Courage, ye youths! together firmly stand;

Think not of fear, nor ever turn to fly."

At the close of the lesson, Orestes addressed the boys of his company:

"Our company now numbers but fourteen," he said, gravely. "Penthilus, son of Androcles, has been mentioned to fill our ranks. What have you to say?"

As Orestes asked the question, Theognis stepped forth. "I have seen Penthilus show disrespect for age. I should not like to have him one of our number," he said, and stepped back to his place.

"As you know," said Orestes, "no one is admitted into a company who is not approved by all.
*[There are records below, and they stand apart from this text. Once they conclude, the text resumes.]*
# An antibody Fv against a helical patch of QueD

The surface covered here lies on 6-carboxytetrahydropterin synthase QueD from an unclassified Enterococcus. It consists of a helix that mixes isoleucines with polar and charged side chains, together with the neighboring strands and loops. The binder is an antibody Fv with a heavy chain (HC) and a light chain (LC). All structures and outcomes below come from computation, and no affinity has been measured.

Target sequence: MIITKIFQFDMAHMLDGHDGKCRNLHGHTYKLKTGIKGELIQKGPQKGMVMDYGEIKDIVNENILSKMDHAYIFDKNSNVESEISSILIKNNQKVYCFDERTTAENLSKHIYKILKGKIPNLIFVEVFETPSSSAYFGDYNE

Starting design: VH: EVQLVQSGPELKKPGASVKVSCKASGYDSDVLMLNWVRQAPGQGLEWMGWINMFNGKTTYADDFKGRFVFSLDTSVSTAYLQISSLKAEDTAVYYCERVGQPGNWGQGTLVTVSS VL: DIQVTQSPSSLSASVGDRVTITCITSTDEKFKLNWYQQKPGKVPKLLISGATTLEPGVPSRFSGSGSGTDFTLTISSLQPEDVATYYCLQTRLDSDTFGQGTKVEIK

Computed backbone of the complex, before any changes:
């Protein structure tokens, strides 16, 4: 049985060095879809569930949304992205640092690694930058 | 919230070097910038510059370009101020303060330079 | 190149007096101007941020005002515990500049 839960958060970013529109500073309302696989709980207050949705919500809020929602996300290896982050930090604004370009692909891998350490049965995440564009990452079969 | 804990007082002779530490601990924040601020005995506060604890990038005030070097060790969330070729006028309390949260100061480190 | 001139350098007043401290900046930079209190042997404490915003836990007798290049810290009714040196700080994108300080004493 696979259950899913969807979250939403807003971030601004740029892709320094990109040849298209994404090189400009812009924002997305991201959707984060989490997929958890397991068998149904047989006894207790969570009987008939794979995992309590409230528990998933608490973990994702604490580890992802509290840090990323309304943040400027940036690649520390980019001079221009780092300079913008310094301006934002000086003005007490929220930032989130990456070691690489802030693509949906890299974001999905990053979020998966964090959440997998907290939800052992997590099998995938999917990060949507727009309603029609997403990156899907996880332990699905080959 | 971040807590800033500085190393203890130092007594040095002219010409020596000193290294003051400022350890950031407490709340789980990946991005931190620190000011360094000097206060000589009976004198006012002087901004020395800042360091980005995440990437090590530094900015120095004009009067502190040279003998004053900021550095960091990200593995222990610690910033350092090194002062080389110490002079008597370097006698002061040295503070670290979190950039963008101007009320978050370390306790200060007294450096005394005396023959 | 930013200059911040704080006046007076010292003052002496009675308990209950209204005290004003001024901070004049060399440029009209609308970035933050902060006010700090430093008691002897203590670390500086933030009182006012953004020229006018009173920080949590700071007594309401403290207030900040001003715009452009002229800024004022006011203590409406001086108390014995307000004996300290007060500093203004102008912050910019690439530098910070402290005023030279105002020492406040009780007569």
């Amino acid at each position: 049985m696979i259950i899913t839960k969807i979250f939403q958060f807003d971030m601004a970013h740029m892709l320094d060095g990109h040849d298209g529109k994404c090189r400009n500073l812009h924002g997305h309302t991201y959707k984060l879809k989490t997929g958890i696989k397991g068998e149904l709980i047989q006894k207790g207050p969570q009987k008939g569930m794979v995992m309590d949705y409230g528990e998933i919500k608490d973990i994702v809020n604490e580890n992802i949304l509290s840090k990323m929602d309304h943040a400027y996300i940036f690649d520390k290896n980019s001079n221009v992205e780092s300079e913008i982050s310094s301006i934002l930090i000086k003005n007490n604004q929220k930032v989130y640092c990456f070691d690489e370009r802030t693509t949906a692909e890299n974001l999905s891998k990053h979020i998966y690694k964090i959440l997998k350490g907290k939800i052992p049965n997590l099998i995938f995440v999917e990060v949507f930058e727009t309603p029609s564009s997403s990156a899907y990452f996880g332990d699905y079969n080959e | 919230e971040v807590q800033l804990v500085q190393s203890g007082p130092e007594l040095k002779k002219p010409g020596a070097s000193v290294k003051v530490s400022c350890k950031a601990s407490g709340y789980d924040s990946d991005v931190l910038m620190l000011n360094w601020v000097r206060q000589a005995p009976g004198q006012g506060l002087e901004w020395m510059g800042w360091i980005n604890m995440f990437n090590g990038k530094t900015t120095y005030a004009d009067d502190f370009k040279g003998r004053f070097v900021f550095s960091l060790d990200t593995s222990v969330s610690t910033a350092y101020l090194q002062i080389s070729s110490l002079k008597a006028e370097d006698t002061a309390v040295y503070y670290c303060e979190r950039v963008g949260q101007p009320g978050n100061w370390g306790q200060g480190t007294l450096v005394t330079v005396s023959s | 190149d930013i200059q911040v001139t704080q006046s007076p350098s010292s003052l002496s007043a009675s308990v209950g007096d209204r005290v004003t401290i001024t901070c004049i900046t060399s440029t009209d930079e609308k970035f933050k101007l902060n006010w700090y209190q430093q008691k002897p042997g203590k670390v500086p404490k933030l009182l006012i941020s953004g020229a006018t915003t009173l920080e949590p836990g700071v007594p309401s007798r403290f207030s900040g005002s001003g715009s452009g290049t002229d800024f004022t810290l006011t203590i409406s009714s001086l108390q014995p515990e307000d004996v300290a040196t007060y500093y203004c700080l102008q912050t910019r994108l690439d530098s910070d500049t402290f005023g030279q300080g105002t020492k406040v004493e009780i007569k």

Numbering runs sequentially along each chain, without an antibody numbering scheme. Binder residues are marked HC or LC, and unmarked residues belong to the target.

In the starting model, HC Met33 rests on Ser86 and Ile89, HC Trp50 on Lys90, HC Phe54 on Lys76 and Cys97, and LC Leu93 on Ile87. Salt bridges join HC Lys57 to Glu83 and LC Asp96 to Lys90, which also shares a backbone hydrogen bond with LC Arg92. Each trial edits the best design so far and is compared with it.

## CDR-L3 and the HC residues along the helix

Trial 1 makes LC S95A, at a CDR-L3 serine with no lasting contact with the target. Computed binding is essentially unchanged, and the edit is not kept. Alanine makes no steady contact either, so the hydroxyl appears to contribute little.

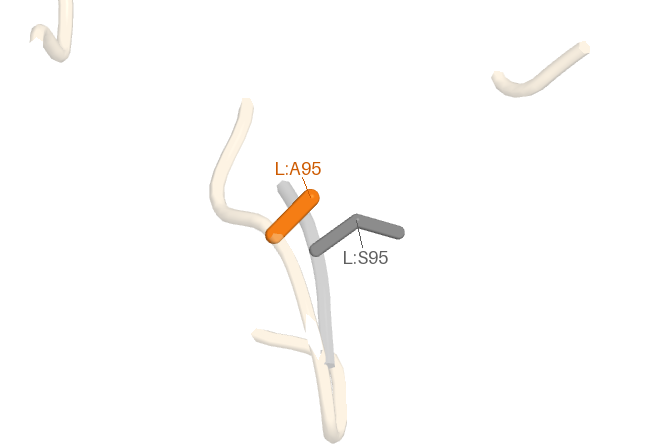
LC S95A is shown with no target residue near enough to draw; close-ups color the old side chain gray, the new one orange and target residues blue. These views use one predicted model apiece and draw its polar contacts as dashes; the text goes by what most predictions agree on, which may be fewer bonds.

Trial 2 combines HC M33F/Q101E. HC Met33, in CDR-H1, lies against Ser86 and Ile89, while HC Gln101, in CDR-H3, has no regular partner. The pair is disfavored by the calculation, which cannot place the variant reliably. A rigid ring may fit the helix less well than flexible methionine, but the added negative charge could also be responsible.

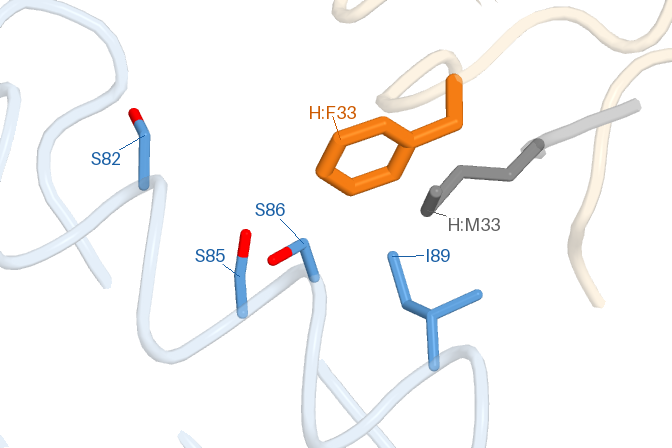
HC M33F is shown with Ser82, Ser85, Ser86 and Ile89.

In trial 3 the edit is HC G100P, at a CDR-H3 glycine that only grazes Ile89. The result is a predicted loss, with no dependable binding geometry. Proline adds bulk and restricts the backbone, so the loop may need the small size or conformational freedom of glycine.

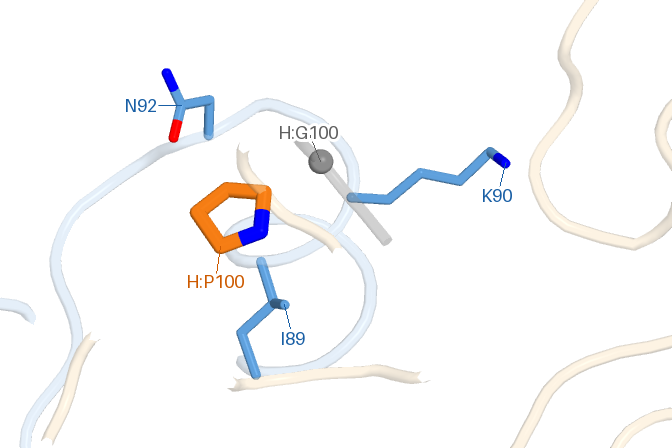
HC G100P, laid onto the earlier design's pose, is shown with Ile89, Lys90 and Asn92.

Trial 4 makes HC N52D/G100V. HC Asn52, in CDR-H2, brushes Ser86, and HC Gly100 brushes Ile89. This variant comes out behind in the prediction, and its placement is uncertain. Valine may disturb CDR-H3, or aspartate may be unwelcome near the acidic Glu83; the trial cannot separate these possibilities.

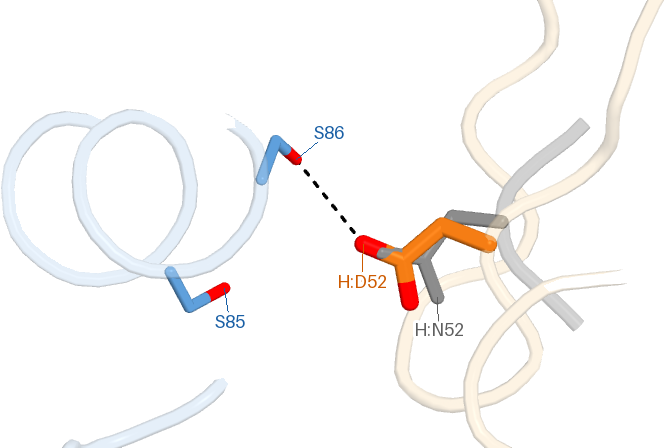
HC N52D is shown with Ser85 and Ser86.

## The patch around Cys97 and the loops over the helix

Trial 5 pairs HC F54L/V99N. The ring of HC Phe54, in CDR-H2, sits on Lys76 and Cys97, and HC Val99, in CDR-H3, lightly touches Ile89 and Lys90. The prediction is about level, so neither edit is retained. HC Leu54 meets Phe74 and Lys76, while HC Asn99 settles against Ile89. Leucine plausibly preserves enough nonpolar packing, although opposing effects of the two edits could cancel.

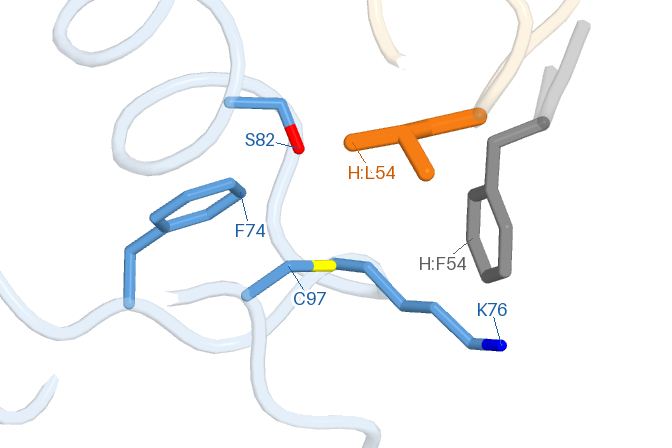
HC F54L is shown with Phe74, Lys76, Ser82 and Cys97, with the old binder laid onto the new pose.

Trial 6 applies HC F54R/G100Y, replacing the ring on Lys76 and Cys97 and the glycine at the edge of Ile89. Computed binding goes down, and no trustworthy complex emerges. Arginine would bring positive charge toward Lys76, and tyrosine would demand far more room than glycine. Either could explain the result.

I have another name: Dorus, son of Cleomenes."

Chartas turned to Brasidas. "'Tis the king's youngest son."

"I know him," said Brasidas. "He is small of stature, but strong and active."

"He already rides the swiftest horse in the king's stables," commented Theron.

"I have heard of him as a fearless hunter," added Gelon.

"Will he give and take with the rest, or will he be the king's son?" asked another of the boys.

"He will give and take," cried Brasidas. "Have no fear as to that."

"Are any dissatisfied with the choice Dorus, son of Cleomenes?" asked Orestes.

There was silence.

"He is one of us," said Orestes,—and Ceos' place was filled.

That night, while the boys of his company slept, Orestes paced back and forth outside the barracks, his mind upon the war game in which his company had taken part. His face was set; his hands were clenched.

"'Tis a custom unworthy of Sparta!" he exclaimed bitterly. "'Tis a waste of life, for which there is no reasonable excuse! But Sparta requires it, and not even to Chartas may I show my grief!"